──────── GIVEN DATA ────────

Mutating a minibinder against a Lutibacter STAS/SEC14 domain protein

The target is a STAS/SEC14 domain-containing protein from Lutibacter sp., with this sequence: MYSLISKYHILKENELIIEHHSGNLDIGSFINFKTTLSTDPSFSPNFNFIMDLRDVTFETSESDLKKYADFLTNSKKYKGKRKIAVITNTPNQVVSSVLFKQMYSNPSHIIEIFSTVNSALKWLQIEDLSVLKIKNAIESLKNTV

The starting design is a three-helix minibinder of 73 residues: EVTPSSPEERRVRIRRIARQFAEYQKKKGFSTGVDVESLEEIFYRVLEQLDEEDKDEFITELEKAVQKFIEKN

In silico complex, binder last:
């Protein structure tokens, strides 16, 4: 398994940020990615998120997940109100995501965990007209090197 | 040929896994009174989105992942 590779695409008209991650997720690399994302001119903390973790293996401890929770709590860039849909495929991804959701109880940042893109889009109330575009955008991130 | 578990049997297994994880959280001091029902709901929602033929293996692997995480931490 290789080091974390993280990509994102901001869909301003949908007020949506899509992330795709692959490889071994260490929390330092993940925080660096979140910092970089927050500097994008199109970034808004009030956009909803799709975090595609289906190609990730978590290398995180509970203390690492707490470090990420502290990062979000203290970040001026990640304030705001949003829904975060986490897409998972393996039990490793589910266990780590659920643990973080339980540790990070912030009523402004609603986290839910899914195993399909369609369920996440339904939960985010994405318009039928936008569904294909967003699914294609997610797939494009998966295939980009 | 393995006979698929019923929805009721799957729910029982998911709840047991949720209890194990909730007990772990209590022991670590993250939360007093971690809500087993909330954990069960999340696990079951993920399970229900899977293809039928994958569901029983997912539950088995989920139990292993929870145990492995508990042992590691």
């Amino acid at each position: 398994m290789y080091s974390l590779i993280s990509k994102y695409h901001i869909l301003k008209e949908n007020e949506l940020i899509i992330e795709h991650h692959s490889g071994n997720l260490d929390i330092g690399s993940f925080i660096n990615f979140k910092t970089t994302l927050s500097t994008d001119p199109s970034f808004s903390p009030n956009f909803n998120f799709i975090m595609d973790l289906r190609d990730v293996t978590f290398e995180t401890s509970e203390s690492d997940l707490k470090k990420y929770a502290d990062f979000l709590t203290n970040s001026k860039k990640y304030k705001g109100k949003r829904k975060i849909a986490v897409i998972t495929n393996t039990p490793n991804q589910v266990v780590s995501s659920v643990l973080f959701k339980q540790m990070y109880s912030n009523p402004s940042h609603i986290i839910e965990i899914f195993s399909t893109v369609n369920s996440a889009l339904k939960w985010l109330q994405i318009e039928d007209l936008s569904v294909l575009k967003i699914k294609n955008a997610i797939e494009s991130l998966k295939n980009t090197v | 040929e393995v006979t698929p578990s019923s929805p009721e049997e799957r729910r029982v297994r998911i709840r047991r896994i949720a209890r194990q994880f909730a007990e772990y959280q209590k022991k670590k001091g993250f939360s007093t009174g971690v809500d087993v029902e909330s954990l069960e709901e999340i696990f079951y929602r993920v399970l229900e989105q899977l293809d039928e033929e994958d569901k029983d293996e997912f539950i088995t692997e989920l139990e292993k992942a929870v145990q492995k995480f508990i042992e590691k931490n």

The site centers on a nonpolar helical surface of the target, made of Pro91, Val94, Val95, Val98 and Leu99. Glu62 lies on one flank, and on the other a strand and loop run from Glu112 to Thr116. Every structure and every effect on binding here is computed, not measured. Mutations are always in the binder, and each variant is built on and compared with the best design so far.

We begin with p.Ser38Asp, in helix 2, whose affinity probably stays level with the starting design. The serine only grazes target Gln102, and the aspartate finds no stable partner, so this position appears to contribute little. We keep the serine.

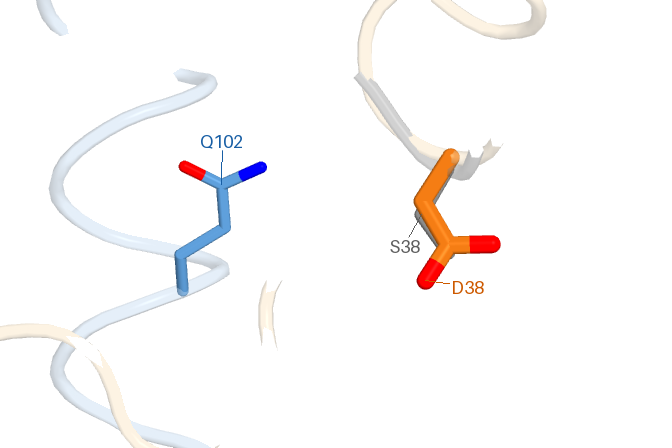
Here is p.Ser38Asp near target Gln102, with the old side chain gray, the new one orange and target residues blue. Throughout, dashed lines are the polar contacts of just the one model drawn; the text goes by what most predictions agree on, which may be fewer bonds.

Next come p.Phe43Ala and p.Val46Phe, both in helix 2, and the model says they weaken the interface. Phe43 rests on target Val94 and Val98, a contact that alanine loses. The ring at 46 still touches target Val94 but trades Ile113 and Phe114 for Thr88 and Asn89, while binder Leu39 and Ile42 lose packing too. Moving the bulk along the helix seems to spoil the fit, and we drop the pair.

────────

● REQUIRED WORK
What is wanted is every line from the first line of the entries through the line that contains "In silico complex, binder", given again exactly.

● SOLUTION FOR THIS TASK
Mutating a minibinder against a Lutibacter STAS/SEC14 domain protein

The target is a STAS/SEC14 domain-containing protein from Lutibacter sp., with this sequence: MYSLISKYHILKENELIIEHHSGNLDIGSFINFKTTLSTDPSFSPNFNFIMDLRDVTFETSESDLKKYADFLTNSKKYKGKRKIAVITNTPNQVVSSVLFKQMYSNPSHIIEIFSTVNSALKWLQIEDLSVLKIKNAIESLKNTV

The starting design is a three-helix minibinder of 73 residues: EVTPSSPEERRVRIRRIARQFAEYQKKKGFSTGVDVESLEEIFYRVLEQLDEEDKDEFITELEKAVQKFIEKN

In silico complex, binder last:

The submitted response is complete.